Thursday, December 22, 2005

It looks like Orhan Parmuk's trial may be thrown out. That would be a huge relief. But other Turkish authors/editors/journalists still face imprisonment:
An Istanbul editor is to appear before a court here over a novel by a Greek author that prosecutors say is insulting to the Turkish nation, a spokeswoman for the publishing company said on Wednesday.

Abdullah Yildiz of Literatur publishers risks up to three years in jail for "denigrating the Turkish national identity" by publishing The Witches of Smyrna by Greek novelist Mara Meimaridi, Eylem Ozcimen, the spokeswoman, said.

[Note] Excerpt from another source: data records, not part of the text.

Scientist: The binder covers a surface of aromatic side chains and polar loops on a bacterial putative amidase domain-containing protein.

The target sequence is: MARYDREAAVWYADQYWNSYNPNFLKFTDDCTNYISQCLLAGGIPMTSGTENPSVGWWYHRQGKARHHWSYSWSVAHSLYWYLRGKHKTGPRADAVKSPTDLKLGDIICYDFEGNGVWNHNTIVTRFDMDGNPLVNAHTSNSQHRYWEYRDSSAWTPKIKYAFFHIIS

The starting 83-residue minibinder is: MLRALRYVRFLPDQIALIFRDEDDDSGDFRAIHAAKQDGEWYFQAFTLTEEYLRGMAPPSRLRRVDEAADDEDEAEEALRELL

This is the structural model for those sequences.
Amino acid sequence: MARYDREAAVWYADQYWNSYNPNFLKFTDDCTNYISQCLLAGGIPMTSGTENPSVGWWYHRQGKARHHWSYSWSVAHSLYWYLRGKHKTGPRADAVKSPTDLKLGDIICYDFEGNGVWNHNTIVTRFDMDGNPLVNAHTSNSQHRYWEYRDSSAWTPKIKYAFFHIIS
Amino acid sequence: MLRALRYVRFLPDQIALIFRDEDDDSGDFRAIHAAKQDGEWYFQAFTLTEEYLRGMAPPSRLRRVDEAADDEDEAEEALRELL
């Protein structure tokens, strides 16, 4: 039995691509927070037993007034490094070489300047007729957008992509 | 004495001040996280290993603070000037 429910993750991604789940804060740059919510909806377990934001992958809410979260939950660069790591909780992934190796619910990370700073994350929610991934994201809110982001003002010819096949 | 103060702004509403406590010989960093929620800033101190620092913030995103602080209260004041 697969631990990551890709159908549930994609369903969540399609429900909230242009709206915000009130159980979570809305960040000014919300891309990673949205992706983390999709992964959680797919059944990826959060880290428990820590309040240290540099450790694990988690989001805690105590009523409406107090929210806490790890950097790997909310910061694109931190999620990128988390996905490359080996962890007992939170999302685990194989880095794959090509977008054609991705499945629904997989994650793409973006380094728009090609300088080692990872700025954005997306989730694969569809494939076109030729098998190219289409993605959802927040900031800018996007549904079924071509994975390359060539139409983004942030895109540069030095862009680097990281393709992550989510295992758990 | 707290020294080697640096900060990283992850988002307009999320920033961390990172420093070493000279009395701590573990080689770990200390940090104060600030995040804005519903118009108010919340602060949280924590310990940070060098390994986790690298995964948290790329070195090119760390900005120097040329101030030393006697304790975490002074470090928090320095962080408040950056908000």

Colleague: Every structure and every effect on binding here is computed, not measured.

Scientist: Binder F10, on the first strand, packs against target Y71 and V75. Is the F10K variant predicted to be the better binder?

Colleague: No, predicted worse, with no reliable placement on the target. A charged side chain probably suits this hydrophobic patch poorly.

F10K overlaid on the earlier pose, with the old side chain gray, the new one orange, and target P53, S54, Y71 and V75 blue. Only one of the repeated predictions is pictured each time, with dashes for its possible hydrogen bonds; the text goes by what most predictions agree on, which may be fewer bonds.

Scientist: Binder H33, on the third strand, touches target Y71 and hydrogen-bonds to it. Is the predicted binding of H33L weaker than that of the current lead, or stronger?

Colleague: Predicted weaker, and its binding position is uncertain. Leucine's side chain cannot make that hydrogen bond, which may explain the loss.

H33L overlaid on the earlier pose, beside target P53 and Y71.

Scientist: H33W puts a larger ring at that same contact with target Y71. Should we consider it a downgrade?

The novel, which is in its 25th printing since it appeared in Turkish in October 2004, tells the story of a Greek woman who uses magic spells to find suitors and climbs the social ladder in the western Turkish city of Izmir (Smyrna in Greek) during the last years of Ottoman rule.

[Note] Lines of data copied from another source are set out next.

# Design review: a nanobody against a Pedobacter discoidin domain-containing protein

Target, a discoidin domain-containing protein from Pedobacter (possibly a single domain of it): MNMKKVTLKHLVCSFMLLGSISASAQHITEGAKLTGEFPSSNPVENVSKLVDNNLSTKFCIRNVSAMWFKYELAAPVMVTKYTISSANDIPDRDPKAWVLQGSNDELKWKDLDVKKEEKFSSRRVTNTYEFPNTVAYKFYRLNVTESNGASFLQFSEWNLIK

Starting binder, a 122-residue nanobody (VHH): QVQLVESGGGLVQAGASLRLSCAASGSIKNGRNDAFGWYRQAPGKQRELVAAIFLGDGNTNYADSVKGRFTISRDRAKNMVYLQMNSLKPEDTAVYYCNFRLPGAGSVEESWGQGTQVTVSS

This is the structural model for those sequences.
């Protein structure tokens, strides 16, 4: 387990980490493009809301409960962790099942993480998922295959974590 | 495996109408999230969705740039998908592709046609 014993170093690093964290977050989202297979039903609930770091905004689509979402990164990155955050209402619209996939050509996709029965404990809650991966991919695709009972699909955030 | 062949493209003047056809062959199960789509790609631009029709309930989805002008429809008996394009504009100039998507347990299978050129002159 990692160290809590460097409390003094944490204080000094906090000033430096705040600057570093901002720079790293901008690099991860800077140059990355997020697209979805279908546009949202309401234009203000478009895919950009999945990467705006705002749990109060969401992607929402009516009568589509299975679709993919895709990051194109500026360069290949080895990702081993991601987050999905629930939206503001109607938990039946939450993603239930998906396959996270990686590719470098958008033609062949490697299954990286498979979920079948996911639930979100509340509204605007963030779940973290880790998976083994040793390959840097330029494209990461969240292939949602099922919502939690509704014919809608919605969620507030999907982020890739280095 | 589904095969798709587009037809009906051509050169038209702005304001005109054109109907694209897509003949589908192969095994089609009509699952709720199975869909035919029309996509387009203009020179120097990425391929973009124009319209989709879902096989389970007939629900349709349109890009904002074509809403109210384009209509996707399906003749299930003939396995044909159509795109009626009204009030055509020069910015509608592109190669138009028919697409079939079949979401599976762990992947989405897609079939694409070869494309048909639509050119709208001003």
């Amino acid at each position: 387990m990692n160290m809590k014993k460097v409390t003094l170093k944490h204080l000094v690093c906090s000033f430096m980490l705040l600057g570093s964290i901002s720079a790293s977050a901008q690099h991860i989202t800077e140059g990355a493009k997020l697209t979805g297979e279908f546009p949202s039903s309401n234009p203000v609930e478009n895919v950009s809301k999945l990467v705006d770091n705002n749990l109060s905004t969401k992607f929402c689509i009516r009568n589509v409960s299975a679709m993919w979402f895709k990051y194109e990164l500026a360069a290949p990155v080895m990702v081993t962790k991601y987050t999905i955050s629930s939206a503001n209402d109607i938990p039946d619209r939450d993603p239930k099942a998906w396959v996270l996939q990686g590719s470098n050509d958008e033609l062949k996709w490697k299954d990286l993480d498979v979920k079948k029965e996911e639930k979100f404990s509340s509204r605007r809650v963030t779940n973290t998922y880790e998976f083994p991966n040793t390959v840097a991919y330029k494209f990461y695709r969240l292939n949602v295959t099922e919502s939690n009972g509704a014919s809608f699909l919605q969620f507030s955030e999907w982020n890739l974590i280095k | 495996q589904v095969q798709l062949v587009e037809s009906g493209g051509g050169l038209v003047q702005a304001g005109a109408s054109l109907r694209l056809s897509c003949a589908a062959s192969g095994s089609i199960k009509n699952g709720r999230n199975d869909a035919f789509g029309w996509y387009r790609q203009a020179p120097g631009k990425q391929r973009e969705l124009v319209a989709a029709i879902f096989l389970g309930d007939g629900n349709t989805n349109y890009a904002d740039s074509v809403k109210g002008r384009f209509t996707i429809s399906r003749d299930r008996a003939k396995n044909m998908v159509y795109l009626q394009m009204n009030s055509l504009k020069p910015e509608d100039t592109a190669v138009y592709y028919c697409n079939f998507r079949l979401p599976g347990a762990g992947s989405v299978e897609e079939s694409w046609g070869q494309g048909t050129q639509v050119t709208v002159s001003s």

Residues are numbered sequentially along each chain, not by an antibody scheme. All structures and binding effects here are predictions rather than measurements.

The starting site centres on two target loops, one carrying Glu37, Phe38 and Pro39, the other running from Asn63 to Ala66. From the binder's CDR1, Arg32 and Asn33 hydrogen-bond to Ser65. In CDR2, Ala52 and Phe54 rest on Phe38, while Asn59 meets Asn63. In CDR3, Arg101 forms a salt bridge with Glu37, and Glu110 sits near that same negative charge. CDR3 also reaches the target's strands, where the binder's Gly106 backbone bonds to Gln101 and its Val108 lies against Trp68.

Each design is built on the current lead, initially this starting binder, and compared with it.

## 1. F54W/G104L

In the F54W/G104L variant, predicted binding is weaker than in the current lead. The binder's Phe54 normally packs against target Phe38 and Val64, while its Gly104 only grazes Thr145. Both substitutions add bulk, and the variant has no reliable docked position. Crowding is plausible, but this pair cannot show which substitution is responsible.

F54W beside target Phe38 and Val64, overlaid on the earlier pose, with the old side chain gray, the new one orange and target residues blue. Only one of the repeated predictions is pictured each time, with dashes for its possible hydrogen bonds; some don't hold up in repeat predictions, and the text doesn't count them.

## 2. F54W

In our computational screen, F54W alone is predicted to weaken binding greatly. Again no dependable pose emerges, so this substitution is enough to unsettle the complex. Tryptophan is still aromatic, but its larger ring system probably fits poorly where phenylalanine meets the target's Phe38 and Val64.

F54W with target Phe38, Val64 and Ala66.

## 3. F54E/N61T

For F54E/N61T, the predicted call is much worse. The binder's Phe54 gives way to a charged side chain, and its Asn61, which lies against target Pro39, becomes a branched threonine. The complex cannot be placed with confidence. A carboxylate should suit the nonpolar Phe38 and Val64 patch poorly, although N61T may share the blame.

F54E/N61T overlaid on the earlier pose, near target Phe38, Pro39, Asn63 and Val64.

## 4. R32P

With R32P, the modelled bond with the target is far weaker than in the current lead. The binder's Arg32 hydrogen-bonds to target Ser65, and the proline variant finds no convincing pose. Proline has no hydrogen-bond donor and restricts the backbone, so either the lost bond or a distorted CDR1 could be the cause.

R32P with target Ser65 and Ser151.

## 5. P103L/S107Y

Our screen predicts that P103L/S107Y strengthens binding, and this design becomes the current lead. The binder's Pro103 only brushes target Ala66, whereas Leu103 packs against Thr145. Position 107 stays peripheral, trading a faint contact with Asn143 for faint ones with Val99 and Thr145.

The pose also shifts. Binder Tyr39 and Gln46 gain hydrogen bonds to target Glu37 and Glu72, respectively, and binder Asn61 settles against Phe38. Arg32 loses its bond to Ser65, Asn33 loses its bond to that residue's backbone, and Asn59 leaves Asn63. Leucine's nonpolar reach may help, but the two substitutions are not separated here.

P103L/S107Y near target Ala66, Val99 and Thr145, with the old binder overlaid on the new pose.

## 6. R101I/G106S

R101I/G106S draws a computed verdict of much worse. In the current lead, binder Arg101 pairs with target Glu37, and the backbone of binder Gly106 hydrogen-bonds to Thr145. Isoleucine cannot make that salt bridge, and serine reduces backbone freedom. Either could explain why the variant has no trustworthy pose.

In our own country, immigration officials have denied a Chinese author, Yiyun Li's, petition to become a permanent US resident. The USCIS rejected the claim that she is an artist of "extraordinary ability," even though she's
had stories published in prestige magazines such as the New Yorker and the Paris Review. She's won the Pushcart Prize and the Plimpton Prize for New Writers. Random House has signed her to a $200,000, two-book contract, which Executive Editor Kate Medina calls -- in what qualifies as a serious understatement -- "most unusual" for a literary writer at this stage of her career. Her first book, a story collection called "A Thousand Years of Good Prayers," was published this fall to wide praise.
She has appealed the USCIS' decision, and should get her answer in a few weeks.
"Things change a lot," as a character in one of Li's stories says. "Within a blink a mountain flattens and a river dries up. Nobody knows who he'll become tomorrow."